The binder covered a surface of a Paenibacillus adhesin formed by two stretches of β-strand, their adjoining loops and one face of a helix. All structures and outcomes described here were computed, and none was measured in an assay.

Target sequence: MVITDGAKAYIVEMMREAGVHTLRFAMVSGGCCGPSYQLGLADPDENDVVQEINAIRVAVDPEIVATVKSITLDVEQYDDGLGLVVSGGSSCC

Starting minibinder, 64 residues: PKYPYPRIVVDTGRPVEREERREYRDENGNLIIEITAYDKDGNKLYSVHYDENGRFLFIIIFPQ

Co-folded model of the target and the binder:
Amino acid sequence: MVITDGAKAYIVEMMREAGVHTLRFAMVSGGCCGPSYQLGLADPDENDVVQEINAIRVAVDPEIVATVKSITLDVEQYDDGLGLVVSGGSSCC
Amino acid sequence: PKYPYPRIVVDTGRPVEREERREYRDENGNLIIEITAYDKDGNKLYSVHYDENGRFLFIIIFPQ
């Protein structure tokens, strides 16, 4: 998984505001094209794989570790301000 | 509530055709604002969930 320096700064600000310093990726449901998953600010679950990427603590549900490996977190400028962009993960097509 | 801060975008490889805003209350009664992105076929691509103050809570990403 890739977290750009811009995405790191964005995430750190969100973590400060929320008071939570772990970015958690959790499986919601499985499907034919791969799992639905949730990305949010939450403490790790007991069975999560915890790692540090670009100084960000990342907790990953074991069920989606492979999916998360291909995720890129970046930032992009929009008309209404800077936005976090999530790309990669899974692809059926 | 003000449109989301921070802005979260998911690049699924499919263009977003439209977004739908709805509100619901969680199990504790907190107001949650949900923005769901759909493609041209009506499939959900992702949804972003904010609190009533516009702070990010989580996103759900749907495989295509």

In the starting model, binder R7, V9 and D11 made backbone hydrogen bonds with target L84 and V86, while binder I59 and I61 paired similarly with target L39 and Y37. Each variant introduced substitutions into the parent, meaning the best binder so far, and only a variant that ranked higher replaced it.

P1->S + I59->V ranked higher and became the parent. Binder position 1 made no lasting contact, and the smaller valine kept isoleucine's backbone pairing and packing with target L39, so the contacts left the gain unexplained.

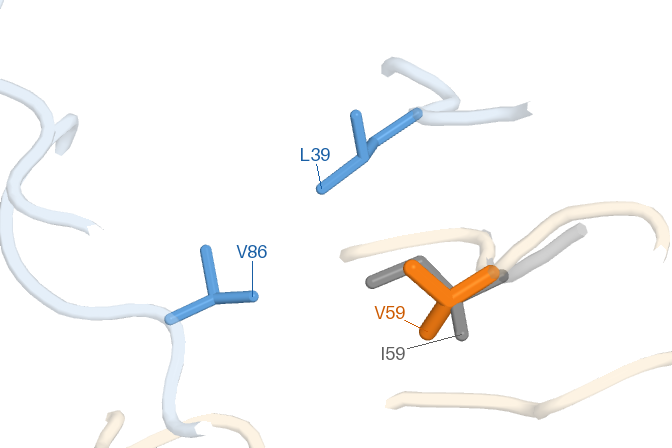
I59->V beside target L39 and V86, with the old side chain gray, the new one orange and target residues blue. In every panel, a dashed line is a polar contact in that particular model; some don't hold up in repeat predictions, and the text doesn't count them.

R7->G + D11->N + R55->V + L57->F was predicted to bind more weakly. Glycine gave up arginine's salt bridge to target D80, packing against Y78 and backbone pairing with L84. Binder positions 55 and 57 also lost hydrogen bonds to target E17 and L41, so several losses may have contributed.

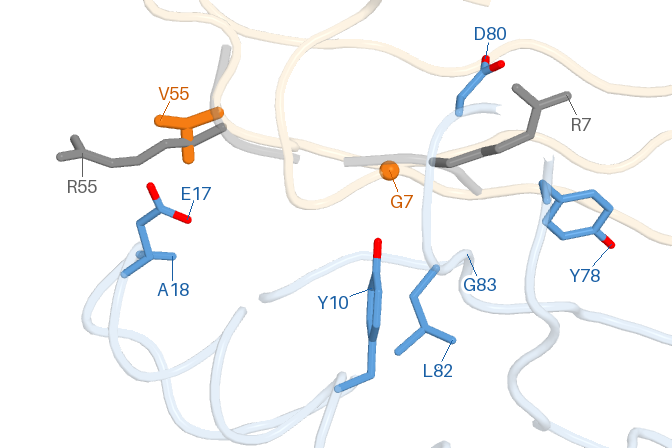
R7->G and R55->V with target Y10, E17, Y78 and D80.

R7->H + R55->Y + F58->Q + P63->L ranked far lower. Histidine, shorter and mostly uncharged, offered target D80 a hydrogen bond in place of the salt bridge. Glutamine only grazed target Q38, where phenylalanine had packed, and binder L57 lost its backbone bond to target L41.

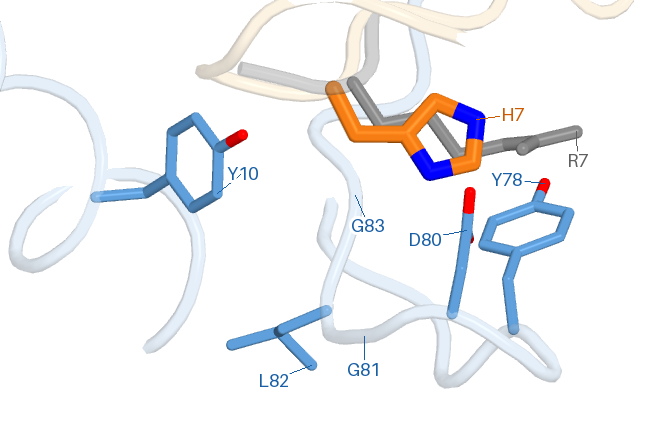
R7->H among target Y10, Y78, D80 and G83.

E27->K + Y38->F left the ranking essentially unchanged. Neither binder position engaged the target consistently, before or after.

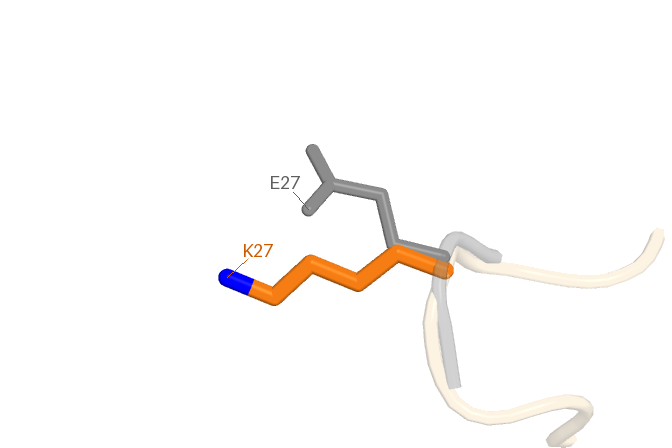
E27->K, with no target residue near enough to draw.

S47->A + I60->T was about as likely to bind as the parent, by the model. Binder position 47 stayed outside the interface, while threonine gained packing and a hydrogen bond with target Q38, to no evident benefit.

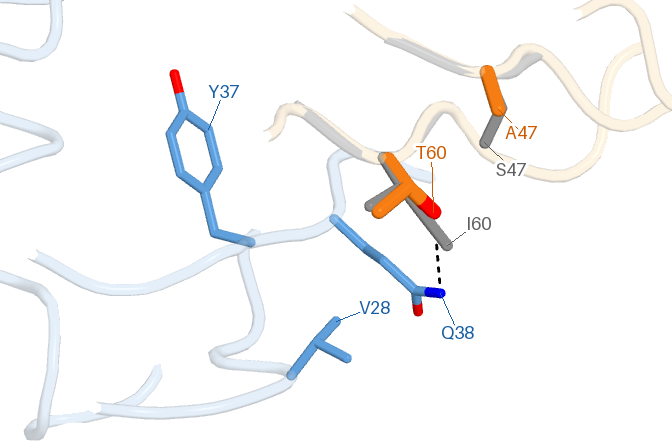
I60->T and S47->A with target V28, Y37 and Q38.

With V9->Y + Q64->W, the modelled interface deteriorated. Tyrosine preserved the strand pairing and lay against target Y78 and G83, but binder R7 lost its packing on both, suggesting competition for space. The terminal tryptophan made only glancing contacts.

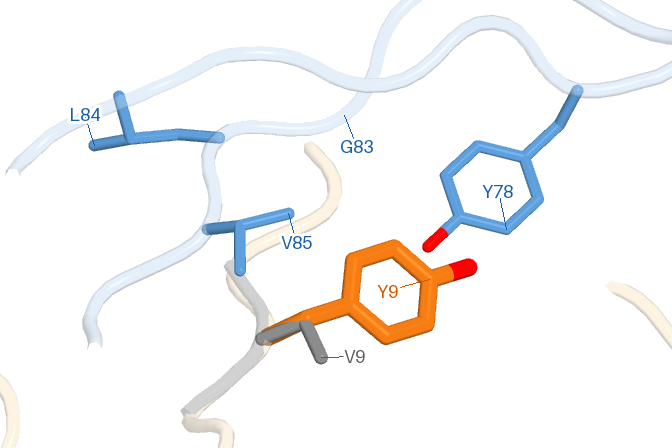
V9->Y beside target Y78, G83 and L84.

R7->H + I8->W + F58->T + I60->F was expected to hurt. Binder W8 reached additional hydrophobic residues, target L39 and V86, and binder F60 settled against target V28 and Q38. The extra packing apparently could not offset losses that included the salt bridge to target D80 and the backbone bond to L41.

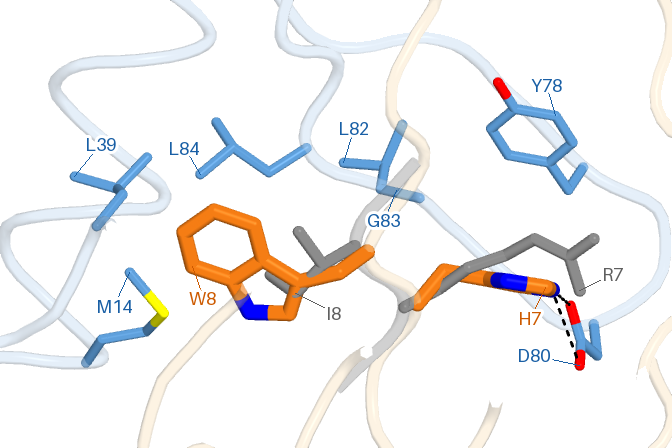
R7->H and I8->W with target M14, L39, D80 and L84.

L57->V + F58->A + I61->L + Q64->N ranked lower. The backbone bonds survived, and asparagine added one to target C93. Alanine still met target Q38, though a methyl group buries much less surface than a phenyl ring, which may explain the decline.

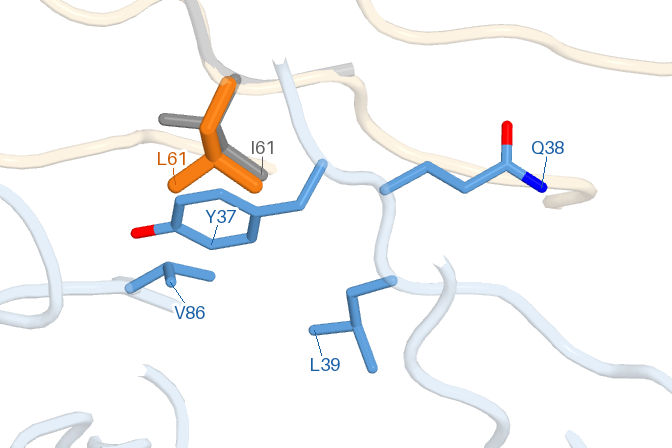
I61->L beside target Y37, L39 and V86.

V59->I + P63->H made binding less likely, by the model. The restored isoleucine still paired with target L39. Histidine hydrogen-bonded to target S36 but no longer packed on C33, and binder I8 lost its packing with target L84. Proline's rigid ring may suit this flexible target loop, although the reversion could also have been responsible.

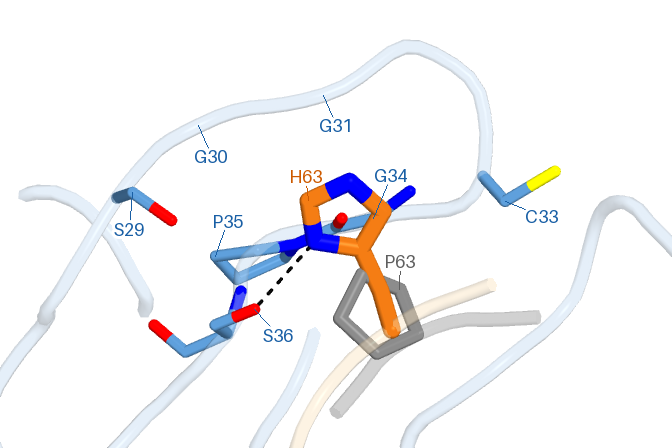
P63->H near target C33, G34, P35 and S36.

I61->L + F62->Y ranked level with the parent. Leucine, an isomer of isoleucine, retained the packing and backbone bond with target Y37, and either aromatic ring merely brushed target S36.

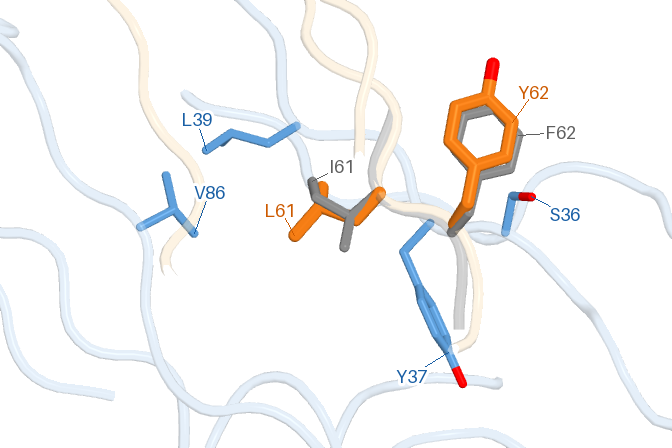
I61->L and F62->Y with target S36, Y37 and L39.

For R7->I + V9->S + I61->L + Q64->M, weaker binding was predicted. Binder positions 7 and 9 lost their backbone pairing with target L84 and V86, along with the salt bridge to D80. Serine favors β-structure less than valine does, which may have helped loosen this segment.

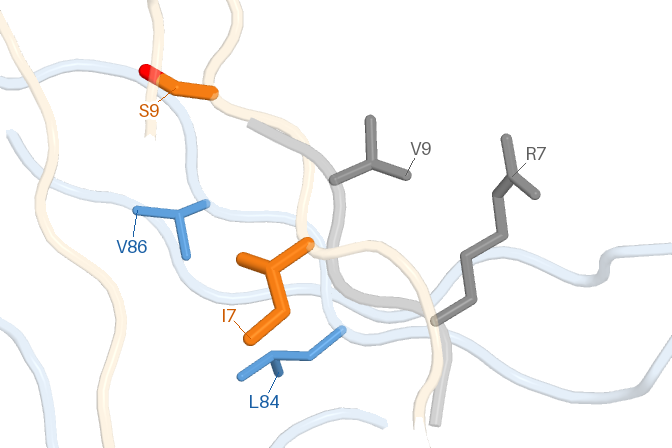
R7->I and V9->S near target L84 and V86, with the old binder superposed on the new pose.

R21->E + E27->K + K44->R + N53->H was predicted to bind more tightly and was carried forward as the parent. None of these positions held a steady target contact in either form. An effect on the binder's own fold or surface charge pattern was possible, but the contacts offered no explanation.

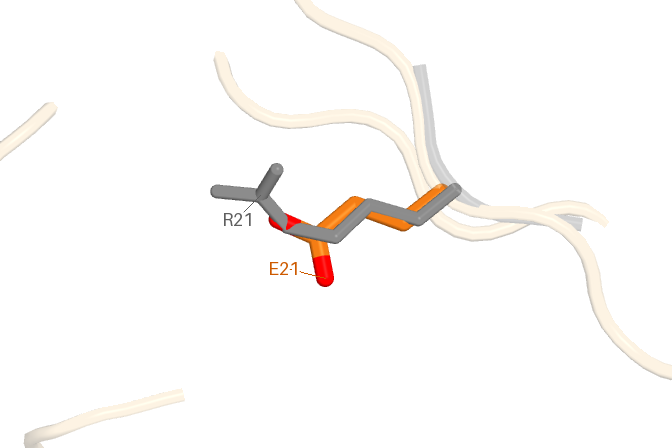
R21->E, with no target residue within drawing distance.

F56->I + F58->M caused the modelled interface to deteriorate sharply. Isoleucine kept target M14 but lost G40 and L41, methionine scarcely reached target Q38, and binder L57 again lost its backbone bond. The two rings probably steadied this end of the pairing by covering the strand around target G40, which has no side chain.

* * * *

**BRIEF:** Reproduce exactly, and only, the lines from the one holding "I61->L and F62->Y" through the final line of the entries. Do not include the pictures.

**RESPONSE AREA:**
I61->L and F62->Y with target S36, Y37 and L39.

For R7->I + V9->S + I61->L + Q64->M, weaker binding was predicted. Binder positions 7 and 9 lost their backbone pairing with target L84 and V86, along with the salt bridge to D80. Serine favors β-structure less than valine does, which may have helped loosen this segment.

R7->I and V9->S near target L84 and V86, with the old binder superposed on the new pose.

R21->E + E27->K + K44->R + N53->H was predicted to bind more tightly and was carried forward as the parent. None of these positions held a steady target contact in either form. An effect on the binder's own fold or surface charge pattern was possible, but the contacts offered no explanation.

R21->E, with no target residue within drawing distance.

F56->I + F58->M caused the modelled interface to deteriorate sharply. Isoleucine kept target M14 but lost G40 and L41, methionine scarcely reached target Q38, and binder L57 again lost its backbone bond. The two rings probably steadied this end of the pairing by covering the strand around target G40, which has no side chain.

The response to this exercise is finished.